Developmental basis of the rostro-caudal organization of the brainstem respiratory rhythm generator.

Full Abstract

The Hox genetic network plays a key role in the anteroposterior patterning of the rhombencephalon at pre- and early-segmental stages of development of the neural tube. In the mouse, it controls development of the entire brainstem respiratory neuronal network, including the pons, the parafacial respiratory group (pFRG) and the pre-Bötzinger complex (preBötC). Inactivation of Krox20/Egr2 eliminates the pFRG activity, thereby causing life-threatening neonatal apnoeas alternating with respiration at low frequency.
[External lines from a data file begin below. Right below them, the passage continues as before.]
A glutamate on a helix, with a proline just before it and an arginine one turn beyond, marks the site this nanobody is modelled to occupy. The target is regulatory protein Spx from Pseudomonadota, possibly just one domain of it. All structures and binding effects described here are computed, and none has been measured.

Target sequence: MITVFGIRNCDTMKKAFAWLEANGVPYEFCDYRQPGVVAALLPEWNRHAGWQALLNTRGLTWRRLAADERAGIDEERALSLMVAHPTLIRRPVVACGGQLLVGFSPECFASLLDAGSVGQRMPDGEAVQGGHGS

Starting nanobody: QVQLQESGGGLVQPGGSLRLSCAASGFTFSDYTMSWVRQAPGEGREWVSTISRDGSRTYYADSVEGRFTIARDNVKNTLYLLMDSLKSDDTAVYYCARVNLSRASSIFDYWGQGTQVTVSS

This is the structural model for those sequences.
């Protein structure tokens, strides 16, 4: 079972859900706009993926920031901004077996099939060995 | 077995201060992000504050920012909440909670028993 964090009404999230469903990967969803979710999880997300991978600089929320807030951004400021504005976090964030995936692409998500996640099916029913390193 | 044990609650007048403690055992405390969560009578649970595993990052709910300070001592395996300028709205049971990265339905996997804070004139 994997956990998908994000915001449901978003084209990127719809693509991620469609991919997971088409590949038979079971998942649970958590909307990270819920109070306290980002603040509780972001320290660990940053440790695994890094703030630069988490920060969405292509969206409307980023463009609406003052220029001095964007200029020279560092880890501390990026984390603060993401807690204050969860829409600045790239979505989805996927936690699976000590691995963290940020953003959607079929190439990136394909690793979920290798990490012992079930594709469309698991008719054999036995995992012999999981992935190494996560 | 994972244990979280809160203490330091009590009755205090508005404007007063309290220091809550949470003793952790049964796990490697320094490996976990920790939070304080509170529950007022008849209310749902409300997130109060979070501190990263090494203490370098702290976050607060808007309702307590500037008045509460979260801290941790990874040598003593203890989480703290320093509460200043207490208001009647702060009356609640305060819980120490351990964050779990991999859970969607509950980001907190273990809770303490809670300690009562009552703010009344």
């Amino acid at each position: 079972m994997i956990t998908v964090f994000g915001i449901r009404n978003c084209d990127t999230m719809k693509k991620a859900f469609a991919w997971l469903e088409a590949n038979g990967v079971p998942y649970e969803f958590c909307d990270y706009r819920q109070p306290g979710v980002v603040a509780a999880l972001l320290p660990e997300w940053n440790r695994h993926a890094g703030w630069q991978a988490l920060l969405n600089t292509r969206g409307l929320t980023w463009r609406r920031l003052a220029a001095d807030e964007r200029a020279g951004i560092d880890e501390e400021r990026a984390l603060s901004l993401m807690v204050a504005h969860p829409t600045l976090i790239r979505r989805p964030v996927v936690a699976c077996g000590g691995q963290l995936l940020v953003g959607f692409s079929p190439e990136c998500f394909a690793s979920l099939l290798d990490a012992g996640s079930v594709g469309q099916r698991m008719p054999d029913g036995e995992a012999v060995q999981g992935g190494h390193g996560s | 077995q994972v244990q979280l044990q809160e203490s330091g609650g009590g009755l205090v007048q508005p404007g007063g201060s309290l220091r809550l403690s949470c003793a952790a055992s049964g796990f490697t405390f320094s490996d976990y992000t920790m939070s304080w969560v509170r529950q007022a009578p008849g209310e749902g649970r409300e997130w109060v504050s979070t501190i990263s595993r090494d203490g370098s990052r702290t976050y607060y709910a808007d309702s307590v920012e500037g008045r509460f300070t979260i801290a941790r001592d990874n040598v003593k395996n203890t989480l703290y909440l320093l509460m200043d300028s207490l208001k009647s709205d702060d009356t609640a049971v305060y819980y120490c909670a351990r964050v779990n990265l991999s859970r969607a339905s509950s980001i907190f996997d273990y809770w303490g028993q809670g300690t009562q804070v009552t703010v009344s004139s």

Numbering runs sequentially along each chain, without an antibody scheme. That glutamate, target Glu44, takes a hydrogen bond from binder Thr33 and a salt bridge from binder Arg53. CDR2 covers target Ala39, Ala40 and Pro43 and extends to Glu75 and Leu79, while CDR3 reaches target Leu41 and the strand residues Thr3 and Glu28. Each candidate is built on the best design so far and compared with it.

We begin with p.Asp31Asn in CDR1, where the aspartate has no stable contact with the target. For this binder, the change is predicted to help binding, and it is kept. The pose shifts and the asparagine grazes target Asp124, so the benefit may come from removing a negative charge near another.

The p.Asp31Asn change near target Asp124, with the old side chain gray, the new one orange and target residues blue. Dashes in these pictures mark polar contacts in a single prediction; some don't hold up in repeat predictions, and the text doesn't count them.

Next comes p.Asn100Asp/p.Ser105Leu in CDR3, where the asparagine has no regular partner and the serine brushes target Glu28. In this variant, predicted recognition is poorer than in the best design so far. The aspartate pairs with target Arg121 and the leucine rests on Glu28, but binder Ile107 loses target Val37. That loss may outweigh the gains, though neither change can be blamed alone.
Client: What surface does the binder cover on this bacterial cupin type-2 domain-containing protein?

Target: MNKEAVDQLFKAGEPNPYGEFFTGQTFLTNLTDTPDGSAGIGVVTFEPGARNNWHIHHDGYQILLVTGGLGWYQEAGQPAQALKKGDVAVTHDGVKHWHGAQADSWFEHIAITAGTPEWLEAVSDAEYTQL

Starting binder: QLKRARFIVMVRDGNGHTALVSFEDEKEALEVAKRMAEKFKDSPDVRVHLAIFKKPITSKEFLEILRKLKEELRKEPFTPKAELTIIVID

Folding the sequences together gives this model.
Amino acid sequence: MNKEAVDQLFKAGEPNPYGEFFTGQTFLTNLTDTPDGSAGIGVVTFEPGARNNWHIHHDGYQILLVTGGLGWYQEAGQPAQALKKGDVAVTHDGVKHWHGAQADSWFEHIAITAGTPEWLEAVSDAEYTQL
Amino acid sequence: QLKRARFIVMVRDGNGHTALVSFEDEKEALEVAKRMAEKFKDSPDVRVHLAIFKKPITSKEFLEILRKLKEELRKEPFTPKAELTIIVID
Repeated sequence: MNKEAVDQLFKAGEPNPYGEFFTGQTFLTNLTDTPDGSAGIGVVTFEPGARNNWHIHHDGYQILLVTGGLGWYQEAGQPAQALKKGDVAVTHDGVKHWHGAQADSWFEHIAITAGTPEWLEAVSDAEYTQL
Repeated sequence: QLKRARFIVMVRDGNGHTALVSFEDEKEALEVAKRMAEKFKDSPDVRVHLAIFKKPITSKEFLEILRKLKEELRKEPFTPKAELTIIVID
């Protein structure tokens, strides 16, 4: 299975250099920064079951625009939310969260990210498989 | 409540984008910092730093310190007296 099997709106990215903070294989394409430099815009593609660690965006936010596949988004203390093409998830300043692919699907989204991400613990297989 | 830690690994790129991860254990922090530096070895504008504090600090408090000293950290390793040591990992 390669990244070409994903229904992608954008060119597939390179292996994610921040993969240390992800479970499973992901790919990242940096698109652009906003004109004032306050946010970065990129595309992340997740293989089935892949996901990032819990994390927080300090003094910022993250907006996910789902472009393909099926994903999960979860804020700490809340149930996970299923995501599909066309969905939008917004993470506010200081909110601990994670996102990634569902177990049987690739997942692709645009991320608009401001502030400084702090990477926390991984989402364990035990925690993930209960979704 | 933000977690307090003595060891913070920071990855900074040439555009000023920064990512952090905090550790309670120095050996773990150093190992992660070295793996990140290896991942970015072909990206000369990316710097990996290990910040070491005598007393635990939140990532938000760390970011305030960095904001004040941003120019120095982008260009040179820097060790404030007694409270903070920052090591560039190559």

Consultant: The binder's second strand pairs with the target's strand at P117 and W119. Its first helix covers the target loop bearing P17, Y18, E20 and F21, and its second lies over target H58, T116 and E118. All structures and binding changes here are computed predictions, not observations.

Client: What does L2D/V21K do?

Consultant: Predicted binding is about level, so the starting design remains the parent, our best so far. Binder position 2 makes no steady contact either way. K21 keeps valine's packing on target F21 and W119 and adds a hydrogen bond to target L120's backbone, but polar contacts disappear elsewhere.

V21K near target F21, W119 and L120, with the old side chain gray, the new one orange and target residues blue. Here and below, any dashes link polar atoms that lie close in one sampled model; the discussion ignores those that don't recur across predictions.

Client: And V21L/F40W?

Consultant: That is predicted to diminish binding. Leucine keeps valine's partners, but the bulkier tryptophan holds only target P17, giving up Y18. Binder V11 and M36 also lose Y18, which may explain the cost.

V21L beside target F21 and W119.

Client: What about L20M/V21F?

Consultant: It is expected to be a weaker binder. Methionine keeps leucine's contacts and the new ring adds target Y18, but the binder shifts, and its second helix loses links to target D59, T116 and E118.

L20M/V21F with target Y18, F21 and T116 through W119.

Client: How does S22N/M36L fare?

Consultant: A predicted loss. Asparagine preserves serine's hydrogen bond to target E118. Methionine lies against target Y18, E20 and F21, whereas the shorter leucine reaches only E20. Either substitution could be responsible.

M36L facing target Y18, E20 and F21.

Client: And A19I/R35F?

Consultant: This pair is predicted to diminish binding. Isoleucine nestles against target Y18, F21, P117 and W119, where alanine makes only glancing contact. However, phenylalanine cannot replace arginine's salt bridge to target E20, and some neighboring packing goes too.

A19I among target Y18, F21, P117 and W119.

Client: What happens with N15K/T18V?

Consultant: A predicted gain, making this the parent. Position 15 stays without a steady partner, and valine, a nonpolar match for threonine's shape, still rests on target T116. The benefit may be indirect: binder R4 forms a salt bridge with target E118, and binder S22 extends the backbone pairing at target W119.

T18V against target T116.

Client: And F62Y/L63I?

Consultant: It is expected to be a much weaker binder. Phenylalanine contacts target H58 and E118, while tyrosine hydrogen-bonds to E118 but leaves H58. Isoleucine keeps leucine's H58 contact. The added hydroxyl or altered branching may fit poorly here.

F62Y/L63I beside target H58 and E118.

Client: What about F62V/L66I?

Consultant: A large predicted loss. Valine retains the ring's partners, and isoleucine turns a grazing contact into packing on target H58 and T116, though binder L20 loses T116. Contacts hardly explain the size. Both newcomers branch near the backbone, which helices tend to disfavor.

Another respiratory abnormality, the complete absence of breathing, is induced when neuronal synchronization fails to develop in the preBötC. The present paper summarizes data on a third type of respiratory deficits induced by altering Hox function at pontine levels. Inactivation of Hoxa2, the most rostrally expressed Hox gene in the hindbrain, disturbs embryonic development of the pons and alters neonatal inspiratory shaping without affecting respiratory frequency and apnoeas. The same result is obtained by the Phox2a(+/-) mutation modifying the number of petrosal chemoafferent neurons, by eliminating acetylcholinesterase and by altering Hox-dependent development of the pons with retinoic acid administration at embryonic day 7.5. In addition, embryos treated with retinoic acid provide a mouse model for hyperpnoeic episodic breathing, widely reported in pre-term neonates, young girls with Rett's syndrome, patients with Joubert syndrome and adults with Cheyne-Stokes respiration. We conclude that specific respiratory deficits in vivo are assignable to anteroposterior segments of the brainstem, suggesting that the adult respiratory neuronal network is functionally organized according to the rhombomeric, Hox-dependent segmentation of the brainstem in embryos.

 

Author information

Author/s: Champagnat, J (J); Morin-Surun, M P (MP); Fortin, G (G); Thoby-Brisson, M (M);

Affiliation: Centre de Recherche de Gif, UPR 2216 (Neurobiologie Génétique et Intégrative), IFR 2118 (Institut de Neurobiologie Alfred Fessard), CNRS, 91198 Gif-sur-Yvette, France. jean.champagnat(-atsign-)iaf.cnrs-gif.fr

Journal and publication information

Publication Type: Journal Article; Research Support, Non-U.S. Gov't; Review

Journal: Philosophical transactions of the Royal Society of London. Series B, Biological sciences (Philos Trans R Soc Lond B Biol Sci), published in England. (Language: eng)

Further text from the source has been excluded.